# [WHAT THE TASK REQUIRES]
Your task is to find every line of the listing that includes "predictions" and copy it.

-- Opening Marker --

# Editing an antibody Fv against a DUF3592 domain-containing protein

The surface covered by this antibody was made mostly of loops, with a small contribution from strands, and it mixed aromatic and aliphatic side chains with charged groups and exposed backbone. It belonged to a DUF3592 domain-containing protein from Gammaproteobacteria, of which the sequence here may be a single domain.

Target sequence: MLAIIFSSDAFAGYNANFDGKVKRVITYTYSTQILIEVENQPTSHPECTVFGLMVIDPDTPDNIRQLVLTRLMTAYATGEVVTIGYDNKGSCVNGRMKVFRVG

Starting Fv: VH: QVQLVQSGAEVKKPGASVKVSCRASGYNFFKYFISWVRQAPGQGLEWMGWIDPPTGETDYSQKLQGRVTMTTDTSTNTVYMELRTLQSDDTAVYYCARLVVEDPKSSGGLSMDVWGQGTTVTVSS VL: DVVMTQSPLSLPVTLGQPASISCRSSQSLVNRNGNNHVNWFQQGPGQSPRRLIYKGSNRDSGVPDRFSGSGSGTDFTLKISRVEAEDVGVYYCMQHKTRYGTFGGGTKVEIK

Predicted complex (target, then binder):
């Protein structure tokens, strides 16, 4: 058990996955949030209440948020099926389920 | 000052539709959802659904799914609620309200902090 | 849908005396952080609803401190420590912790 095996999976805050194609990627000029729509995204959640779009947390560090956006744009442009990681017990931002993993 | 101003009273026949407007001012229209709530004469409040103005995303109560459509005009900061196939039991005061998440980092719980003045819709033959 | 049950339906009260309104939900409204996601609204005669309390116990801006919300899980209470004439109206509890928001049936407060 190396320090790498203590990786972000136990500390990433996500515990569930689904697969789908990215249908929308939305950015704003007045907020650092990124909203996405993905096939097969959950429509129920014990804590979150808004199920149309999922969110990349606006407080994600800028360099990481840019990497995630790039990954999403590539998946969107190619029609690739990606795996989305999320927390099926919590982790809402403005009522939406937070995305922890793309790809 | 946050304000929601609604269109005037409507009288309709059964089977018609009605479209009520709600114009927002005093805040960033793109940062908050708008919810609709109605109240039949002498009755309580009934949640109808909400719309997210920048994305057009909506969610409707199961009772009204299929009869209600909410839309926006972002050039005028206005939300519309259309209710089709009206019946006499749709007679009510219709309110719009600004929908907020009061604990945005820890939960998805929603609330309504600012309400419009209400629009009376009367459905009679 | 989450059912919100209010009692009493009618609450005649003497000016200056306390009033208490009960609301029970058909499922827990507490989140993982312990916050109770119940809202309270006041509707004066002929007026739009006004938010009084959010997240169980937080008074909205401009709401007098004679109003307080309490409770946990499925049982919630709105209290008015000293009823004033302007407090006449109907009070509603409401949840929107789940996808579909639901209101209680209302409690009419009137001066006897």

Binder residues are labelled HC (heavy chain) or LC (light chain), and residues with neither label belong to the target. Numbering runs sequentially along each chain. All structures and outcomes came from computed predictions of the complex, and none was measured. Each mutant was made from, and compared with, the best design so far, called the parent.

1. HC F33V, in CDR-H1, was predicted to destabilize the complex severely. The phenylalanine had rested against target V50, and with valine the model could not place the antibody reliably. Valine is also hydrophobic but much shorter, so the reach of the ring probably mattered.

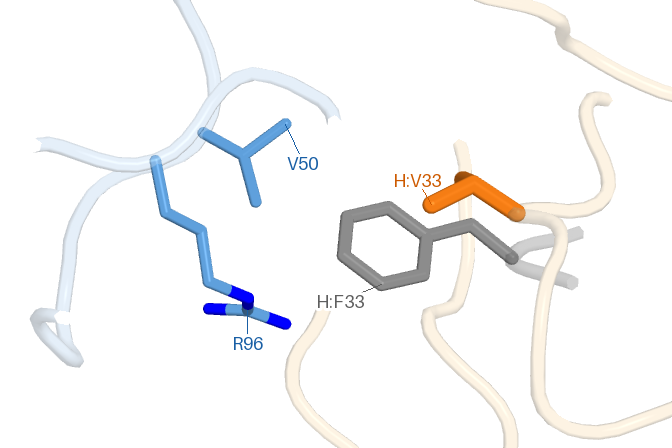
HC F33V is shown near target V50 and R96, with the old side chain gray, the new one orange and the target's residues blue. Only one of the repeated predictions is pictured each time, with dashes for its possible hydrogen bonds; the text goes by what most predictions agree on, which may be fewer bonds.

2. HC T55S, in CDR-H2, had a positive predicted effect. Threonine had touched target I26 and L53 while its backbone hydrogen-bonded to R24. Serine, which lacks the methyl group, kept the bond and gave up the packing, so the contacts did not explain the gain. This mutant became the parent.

-- Closing Marker --

# [ANSWER SECTION]
Binder residues are labelled HC (heavy chain) or LC (light chain), and residues with neither label belong to the target. Numbering runs sequentially along each chain. All structures and outcomes came from computed predictions of the complex, and none was measured. Each mutant was made from, and compared with, the best design so far, called the parent.
HC F33V is shown near target V50 and R96, with the old side chain gray, the new one orange and the target's residues blue. Only one of the repeated predictions is pictured each time, with dashes for its possible hydrogen bonds; the text goes by what most predictions agree on, which may be fewer bonds.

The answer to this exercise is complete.